ABOUT THIS EXERCISE:
Pull each line holding the word "minibinder" from the data.

DATA TO USE:
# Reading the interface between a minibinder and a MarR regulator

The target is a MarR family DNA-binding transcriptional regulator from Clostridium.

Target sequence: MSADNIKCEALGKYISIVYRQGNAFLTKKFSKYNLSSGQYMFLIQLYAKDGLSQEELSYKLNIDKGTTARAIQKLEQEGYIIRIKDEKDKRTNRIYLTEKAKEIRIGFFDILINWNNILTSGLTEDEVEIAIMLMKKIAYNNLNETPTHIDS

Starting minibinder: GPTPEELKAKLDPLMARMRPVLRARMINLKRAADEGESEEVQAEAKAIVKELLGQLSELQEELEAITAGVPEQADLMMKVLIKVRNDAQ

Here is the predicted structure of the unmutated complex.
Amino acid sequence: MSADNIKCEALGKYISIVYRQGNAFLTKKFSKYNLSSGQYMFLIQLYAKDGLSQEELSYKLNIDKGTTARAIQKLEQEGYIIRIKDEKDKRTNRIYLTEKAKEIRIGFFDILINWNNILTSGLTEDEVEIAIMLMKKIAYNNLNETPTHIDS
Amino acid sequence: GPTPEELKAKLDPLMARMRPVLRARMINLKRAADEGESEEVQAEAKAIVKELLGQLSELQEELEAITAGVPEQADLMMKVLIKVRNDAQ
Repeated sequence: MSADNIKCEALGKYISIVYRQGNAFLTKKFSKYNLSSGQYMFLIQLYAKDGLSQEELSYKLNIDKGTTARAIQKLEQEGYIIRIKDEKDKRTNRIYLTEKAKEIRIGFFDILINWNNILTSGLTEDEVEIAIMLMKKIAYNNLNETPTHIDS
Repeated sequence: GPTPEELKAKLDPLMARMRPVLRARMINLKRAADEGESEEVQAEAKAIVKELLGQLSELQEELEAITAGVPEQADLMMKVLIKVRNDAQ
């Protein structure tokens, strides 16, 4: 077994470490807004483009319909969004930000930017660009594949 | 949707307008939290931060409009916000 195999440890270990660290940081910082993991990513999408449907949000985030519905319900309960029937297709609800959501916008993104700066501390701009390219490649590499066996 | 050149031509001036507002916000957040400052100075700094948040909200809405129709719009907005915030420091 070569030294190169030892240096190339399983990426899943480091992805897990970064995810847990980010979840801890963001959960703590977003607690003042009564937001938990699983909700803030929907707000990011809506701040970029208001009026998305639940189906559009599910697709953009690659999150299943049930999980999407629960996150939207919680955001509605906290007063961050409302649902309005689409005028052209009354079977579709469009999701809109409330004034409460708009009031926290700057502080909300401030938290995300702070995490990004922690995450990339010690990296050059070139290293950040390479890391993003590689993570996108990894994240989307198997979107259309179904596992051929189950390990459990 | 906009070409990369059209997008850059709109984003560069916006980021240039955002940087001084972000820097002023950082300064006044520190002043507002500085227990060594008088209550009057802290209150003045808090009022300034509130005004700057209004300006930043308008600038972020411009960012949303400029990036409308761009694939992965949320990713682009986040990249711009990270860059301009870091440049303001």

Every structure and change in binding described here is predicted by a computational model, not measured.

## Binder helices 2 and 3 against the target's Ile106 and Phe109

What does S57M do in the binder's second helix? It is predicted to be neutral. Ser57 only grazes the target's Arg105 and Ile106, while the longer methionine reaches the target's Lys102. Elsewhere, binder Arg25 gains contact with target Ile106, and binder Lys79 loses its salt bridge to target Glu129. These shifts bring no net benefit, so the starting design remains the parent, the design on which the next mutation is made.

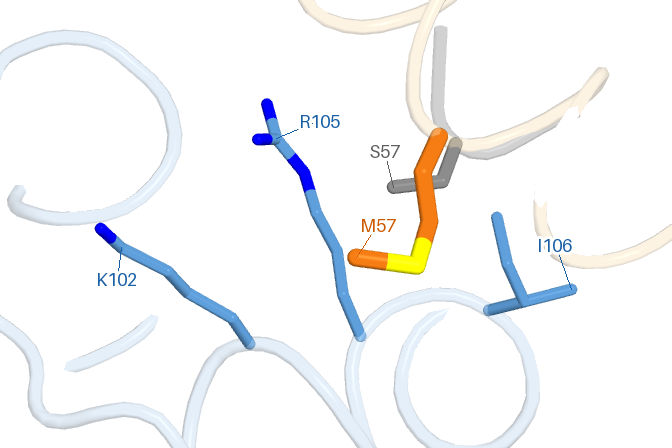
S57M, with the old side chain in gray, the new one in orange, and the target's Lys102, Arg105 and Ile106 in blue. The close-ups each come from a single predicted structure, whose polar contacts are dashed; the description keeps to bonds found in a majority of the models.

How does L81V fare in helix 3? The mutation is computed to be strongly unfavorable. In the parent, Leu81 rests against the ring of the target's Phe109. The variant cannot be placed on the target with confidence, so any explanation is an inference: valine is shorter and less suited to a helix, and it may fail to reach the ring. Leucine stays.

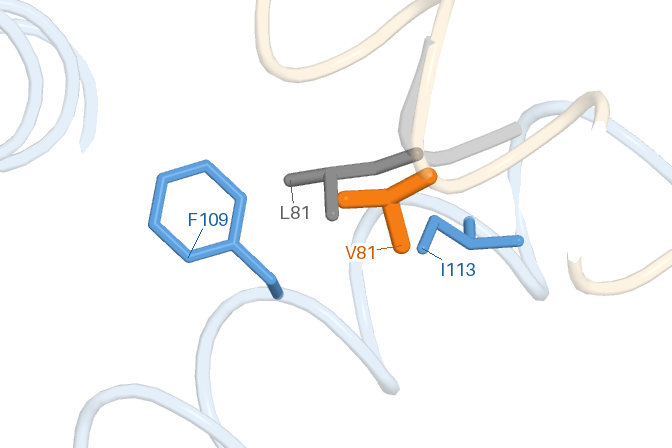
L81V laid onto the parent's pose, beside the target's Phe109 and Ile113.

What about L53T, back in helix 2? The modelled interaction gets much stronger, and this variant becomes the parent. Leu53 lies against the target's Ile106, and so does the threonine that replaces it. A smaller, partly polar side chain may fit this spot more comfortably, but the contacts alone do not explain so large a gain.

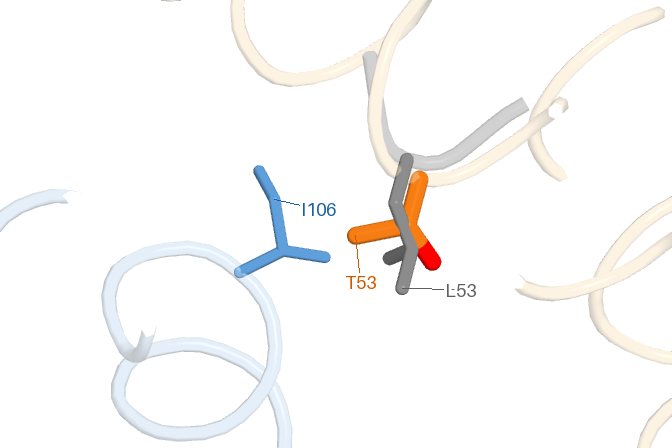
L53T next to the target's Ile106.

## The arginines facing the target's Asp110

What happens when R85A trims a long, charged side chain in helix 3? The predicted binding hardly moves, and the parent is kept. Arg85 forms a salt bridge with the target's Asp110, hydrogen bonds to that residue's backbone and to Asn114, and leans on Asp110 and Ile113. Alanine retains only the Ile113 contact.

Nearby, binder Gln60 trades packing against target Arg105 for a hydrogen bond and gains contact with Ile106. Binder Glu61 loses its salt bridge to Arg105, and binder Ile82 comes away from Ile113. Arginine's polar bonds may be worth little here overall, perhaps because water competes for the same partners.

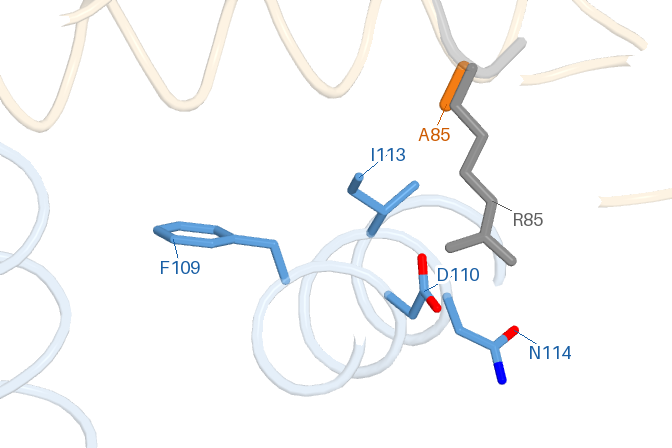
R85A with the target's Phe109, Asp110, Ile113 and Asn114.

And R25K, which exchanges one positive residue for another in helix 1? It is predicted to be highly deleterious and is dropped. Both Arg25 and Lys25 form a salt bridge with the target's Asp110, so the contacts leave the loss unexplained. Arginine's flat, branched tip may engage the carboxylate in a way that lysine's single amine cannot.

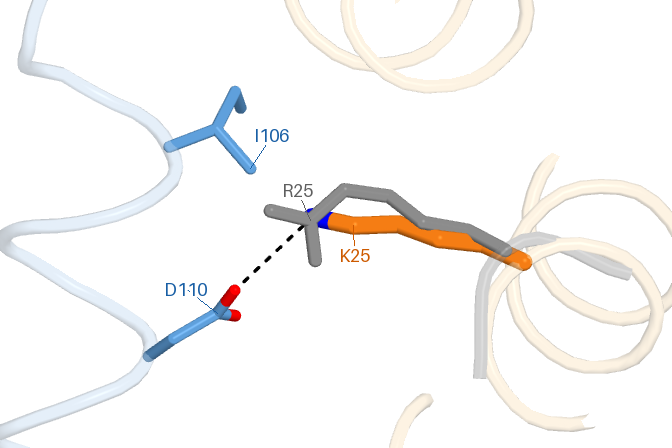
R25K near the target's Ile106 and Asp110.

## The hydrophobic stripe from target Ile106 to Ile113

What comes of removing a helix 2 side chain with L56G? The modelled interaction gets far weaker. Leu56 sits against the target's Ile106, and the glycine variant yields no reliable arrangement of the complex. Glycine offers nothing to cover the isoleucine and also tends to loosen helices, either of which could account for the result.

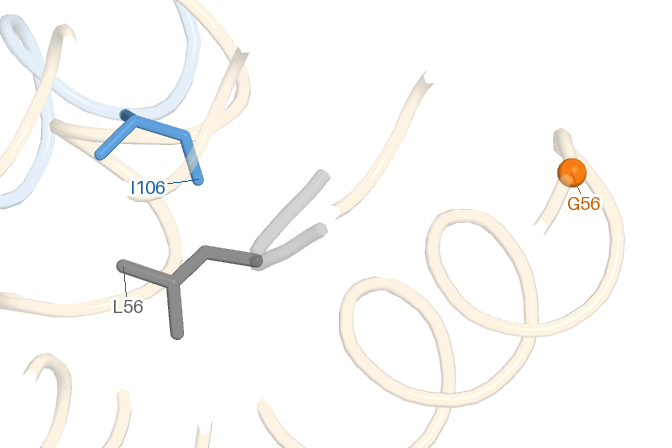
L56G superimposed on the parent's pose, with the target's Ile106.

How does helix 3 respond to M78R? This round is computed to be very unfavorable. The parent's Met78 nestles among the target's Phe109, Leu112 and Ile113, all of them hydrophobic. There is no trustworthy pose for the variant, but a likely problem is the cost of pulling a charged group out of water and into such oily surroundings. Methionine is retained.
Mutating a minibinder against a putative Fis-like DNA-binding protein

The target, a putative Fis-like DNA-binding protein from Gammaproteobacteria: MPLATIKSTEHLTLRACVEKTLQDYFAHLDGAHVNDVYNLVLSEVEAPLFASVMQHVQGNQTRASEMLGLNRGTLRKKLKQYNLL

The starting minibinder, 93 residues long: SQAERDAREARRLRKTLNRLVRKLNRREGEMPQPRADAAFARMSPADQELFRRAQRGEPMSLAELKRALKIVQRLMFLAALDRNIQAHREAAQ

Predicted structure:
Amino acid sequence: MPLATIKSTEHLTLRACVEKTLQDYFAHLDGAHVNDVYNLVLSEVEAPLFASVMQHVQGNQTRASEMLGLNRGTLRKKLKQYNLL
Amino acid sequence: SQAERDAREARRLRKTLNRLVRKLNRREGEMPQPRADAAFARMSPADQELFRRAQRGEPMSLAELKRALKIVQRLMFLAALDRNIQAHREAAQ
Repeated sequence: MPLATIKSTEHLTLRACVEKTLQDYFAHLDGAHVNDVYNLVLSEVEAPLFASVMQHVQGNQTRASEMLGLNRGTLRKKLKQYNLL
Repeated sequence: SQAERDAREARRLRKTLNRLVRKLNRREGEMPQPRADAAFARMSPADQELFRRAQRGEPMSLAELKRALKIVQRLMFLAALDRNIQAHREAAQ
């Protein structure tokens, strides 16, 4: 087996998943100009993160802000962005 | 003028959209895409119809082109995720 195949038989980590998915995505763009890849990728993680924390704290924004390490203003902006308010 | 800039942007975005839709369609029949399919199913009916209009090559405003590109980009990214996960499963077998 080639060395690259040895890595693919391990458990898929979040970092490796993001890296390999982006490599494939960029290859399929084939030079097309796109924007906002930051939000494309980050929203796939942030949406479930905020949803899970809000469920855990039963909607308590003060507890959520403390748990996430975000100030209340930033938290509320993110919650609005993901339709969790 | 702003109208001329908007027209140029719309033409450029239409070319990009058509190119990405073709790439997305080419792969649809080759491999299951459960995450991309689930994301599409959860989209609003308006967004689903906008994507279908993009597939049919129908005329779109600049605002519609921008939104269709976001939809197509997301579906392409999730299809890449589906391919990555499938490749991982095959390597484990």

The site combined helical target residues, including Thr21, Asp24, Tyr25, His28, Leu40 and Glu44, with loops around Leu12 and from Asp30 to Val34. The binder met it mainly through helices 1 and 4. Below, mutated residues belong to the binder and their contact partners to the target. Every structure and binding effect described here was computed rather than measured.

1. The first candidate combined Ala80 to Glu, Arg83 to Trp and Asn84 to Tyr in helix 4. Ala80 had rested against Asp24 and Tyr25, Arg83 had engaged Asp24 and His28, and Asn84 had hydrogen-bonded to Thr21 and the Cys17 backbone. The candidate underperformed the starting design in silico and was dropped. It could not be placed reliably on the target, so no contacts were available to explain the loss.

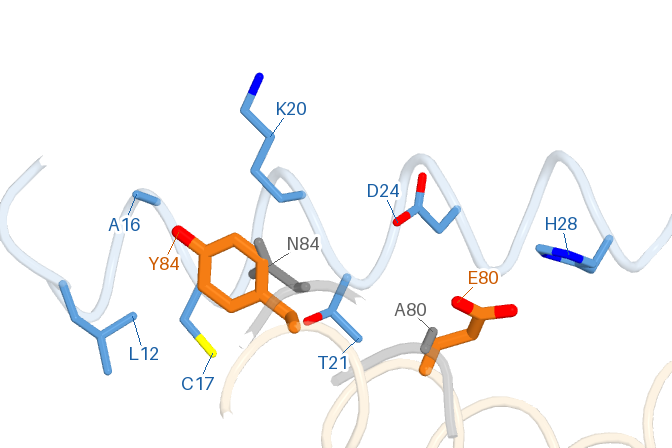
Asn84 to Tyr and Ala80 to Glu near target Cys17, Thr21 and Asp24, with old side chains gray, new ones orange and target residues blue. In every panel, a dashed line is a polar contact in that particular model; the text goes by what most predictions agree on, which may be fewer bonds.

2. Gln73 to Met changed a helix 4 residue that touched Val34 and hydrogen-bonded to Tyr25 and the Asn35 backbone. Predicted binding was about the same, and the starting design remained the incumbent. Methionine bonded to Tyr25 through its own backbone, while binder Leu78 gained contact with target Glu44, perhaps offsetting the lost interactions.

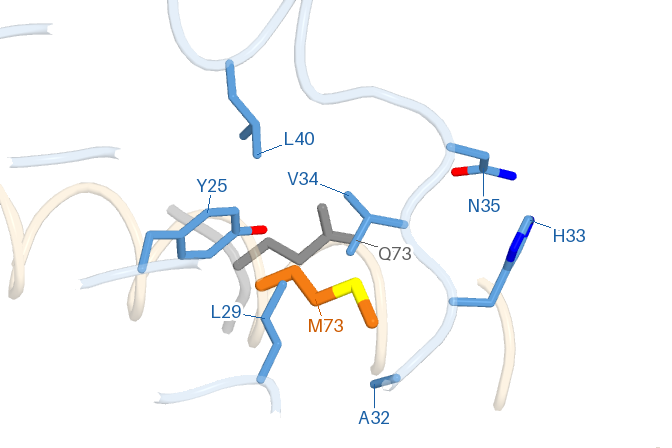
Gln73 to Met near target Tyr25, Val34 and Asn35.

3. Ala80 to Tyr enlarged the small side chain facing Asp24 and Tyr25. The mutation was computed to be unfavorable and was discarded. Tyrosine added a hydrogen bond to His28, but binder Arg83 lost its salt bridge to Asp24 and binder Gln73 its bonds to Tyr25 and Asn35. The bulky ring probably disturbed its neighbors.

TASK ANSWER:
# Reading the interface between a minibinder and a MarR regulator
Starting minibinder: GPTPEELKAKLDPLMARMRPVLRARMINLKRAADEGESEEVQAEAKAIVKELLGQLSELQEELEAITAGVPEQADLMMKVLIKVRNDAQ
Mutating a minibinder against a putative Fis-like DNA-binding protein
The starting minibinder, 93 residues long: SQAERDAREARRLRKTLNRLVRKLNRREGEMPQPRADAAFARMSPADQELFRRAQRGEPMSLAELKRALKIVQRLMFLAALDRNIQAHREAAQ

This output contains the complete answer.